Sunday, June 6, 2010

Just when you thought it was over. Here comes the rain.

I wish it was midnight. And I wish it was raining. Because then I could walk in the dark and nobody would see me. And even if they did. They wouldn't be able to tell I was crying since it would be raining.

I've just lost heart lately. With a lot of things. My parents, my schoolwork, my relationships, even God. I don't serve him like I used to. I feel so hypocritical even going on this missions trip. It's like I don't represent what I'm supposed to...with all the things I've done, and things I've said..the people I've hung out with, the way I live my entire life.

There's just something missing inside of me. I long for acceptance...
-I starve myself to get the image that people WANT me to have."Oh, get down to 110, and you'll be beautiful."
-I think that a guy will show me the love I need, because my father is never there.
-I stay with friends as often as possible because my parents fight.
-I've picked up the swearing habit, instead of my Bible.
-I cry myself to sleep every night, it doesn't matter how well the day went.

And to make it worse, I had to open my big mouth AGAIN. Ruin what could have been. AGAIN. I'm really not good with words...

And I need to go scream into a pillow now.
Just when I thought I was out of air. I can find a scream.
Just when I thought I was out of tears...
...here comes the rain.

Sooo...Here Goes Nothin. No, Seriously.

Grah. Here's my dilemma.
I've come to tthe realization that we said this whole thing would happen since day 1. And now, after 2 years of knowing eachother, it's happening. He's going to public school, we pretty much gave up on being together, and now we're awesome friends. But should it scare me that he likes another girl already, and I've just become blind to every guy...and am trying, with all I have, on getting over him? Probably not. I told him to go for her. But I still cry for him at night.

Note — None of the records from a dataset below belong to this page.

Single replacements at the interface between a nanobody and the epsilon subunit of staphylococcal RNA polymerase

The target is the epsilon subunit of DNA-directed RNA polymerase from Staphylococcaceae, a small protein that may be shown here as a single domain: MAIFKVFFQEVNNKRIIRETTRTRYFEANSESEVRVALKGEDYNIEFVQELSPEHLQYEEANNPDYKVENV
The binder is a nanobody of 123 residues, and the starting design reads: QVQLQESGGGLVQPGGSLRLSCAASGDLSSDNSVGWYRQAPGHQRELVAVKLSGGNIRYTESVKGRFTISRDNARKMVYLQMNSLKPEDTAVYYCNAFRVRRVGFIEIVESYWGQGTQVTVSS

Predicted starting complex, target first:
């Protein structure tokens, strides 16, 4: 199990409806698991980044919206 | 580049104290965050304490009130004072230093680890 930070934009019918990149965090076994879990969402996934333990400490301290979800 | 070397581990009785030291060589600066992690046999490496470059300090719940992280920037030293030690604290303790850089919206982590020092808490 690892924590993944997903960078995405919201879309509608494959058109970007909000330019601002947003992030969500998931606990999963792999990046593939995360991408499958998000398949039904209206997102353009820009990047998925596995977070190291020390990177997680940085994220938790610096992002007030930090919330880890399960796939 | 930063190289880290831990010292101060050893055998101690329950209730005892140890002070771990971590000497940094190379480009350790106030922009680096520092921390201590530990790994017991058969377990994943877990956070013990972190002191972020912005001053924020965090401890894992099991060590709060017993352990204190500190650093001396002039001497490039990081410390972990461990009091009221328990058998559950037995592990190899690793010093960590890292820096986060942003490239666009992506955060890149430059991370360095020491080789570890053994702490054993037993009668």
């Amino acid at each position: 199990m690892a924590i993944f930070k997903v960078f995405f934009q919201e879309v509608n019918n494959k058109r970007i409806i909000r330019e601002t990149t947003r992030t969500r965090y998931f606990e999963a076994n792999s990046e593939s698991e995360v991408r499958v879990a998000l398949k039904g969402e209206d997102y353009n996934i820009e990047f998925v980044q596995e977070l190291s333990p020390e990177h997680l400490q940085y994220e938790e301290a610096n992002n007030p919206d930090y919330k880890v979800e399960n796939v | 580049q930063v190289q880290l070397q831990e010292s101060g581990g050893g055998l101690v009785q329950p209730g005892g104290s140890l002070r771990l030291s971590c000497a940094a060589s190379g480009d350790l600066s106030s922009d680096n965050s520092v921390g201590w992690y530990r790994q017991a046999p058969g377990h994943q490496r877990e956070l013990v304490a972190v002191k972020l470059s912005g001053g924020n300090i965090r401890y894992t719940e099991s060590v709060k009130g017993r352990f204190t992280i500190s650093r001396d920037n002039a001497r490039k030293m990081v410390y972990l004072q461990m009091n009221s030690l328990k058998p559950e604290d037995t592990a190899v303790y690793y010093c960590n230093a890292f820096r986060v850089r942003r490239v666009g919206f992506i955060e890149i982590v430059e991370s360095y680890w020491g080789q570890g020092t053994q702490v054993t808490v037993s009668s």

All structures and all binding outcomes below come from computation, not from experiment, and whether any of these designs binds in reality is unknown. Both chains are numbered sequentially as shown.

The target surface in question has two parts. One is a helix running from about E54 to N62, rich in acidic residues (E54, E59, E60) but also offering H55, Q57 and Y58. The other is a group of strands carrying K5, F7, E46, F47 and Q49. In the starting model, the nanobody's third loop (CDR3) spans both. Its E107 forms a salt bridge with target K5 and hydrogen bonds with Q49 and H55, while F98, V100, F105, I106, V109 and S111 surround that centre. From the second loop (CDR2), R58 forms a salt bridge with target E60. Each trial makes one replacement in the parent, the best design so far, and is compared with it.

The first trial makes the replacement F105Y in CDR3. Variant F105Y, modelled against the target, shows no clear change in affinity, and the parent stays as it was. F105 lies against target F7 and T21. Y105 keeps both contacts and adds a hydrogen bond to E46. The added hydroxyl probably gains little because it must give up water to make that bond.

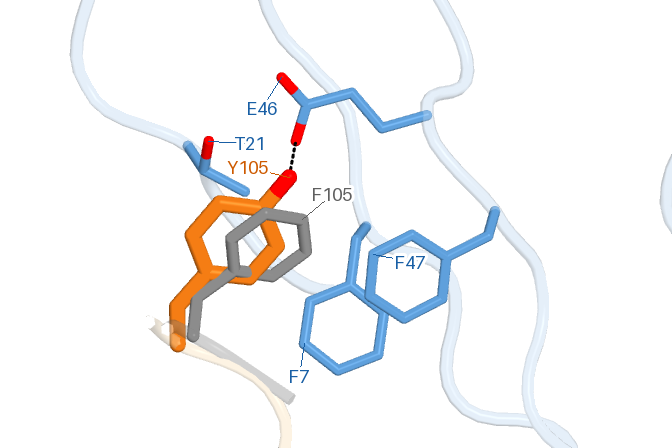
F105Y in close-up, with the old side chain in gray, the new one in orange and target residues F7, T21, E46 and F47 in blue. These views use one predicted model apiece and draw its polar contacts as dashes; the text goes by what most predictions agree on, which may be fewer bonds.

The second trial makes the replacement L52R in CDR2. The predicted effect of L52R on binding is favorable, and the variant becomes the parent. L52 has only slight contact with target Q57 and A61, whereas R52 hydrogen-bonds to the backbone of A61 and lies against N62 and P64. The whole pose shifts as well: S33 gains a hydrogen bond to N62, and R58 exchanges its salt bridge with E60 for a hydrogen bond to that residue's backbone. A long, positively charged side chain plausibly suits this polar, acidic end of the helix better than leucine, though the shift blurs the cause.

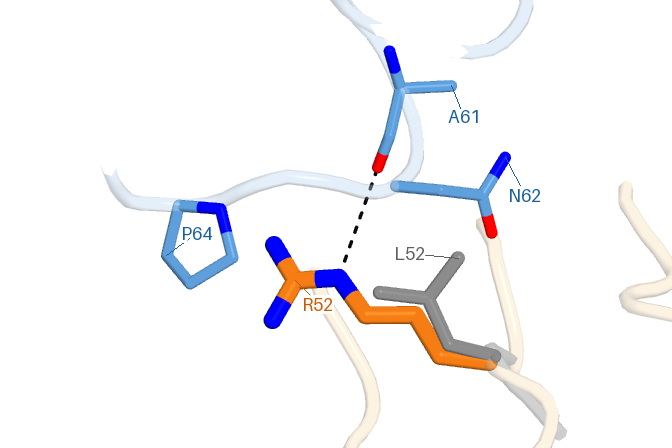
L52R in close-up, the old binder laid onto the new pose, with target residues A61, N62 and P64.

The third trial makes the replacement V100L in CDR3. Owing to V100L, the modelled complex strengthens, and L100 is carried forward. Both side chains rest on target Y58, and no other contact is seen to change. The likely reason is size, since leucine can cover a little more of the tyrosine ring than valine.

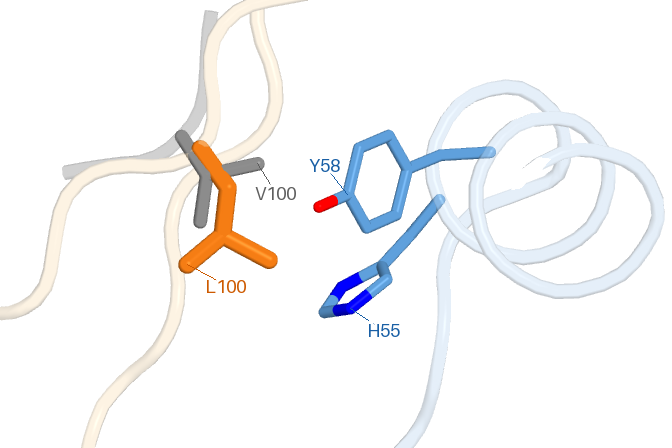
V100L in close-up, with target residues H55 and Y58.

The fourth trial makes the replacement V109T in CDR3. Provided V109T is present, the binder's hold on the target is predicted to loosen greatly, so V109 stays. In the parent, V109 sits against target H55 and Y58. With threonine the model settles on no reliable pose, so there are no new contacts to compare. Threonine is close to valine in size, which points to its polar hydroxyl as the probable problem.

O_O Hold up. Wait a minute, let's get some thinking in it.

I SAID THAT?! I told him. To go. For her. -facedesk- Meh. All I want is us to be happy. We really do need to get our minds off of eachother.
I've pretty much made up my mind about this. We can't be, and won't be together. That's hard to say. But I'm trying to take the high road here and take the lead.

This is going to be harder than I thought. There's no getting over him, not any time soon.